### MATERIALS PROVIDED ###
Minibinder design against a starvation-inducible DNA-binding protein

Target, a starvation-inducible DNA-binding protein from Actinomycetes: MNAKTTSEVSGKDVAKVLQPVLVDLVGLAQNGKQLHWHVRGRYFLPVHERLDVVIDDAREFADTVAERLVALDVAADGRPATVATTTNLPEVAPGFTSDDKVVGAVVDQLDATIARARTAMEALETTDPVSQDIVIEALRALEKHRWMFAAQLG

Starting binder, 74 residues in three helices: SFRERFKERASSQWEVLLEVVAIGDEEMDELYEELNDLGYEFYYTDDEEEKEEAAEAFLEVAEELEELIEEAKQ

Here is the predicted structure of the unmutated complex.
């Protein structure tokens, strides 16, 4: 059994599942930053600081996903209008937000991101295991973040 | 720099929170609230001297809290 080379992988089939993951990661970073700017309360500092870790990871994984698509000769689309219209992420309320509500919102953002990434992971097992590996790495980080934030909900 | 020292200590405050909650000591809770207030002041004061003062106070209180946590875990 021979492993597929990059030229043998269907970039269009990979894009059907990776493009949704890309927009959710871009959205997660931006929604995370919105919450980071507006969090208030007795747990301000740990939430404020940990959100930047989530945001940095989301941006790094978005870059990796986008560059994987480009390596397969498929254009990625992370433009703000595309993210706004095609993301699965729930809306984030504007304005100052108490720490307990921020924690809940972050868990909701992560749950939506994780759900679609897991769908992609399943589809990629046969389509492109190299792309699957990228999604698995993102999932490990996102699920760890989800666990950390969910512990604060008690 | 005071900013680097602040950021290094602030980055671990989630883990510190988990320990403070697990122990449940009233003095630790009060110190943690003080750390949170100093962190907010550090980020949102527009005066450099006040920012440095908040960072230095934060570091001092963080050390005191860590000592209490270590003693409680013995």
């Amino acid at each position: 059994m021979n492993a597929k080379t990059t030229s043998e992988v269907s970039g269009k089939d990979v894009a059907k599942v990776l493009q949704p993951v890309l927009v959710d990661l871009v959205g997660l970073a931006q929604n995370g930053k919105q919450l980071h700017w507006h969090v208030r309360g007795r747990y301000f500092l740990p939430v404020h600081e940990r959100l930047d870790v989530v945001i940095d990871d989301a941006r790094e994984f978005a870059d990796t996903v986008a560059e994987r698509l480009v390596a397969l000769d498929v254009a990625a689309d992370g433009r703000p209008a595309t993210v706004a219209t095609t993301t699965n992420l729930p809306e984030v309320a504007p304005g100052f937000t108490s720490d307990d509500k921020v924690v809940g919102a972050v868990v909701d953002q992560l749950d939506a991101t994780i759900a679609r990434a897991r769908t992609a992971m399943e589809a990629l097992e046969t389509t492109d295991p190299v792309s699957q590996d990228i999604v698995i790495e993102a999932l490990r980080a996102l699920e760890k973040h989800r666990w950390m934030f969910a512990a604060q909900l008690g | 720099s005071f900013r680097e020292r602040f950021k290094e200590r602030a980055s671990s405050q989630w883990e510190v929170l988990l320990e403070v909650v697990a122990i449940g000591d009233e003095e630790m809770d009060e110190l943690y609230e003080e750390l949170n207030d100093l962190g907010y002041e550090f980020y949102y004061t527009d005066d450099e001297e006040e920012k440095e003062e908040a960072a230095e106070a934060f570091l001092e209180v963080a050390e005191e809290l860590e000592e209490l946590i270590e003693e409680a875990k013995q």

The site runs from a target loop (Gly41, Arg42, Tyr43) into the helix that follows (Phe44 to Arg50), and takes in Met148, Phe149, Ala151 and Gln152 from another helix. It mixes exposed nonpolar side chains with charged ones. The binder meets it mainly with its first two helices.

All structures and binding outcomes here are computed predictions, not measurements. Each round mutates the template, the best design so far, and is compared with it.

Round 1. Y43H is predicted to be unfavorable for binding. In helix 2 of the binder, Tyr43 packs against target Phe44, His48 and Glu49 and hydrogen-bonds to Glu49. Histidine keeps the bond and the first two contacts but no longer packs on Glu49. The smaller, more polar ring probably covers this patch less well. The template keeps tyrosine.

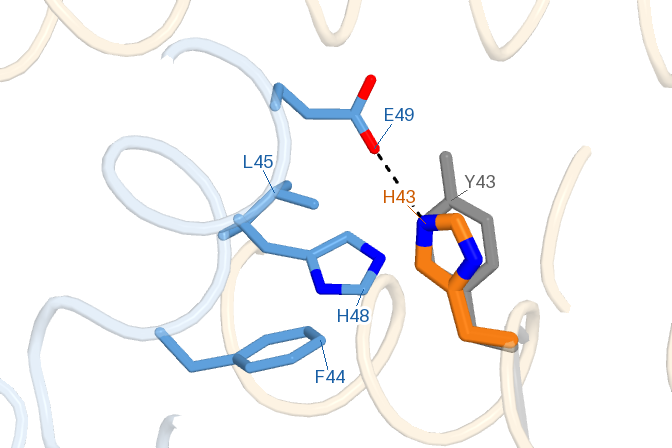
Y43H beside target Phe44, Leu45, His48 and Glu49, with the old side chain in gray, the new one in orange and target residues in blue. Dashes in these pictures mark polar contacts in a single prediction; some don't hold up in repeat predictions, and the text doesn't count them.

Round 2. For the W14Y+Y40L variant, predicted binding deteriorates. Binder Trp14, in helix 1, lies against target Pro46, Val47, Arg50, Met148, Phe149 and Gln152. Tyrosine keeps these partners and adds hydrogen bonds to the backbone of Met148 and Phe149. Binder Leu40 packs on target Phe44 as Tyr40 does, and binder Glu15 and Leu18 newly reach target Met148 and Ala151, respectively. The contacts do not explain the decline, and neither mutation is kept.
###
:: TASK ::
Only lines with the word "bonds" are wanted. Find and copy them from the records above.

:: COMPLETED EXERCISE ::
Round 1. Y43H is predicted to be unfavorable for binding. In helix 2 of the binder, Tyr43 packs against target Phe44, His48 and Glu49 and hydrogen-bonds to Glu49. Histidine keeps the bond and the first two contacts but no longer packs on Glu49. The smaller, more polar ring probably covers this patch less well. The template keeps tyrosine.
Round 2. For the W14Y+Y40L variant, predicted binding deteriorates. Binder Trp14, in helix 1, lies against target Pro46, Val47, Arg50, Met148, Phe149 and Gln152. Tyrosine keeps these partners and adds hydrogen bonds to the backbone of Met148 and Phe149. Binder Leu40 packs on target Phe44 as Tyr40 does, and binder Glu15 and Leu18 newly reach target Met148 and Ala151, respectively. The contacts do not explain the decline, and neither mutation is kept.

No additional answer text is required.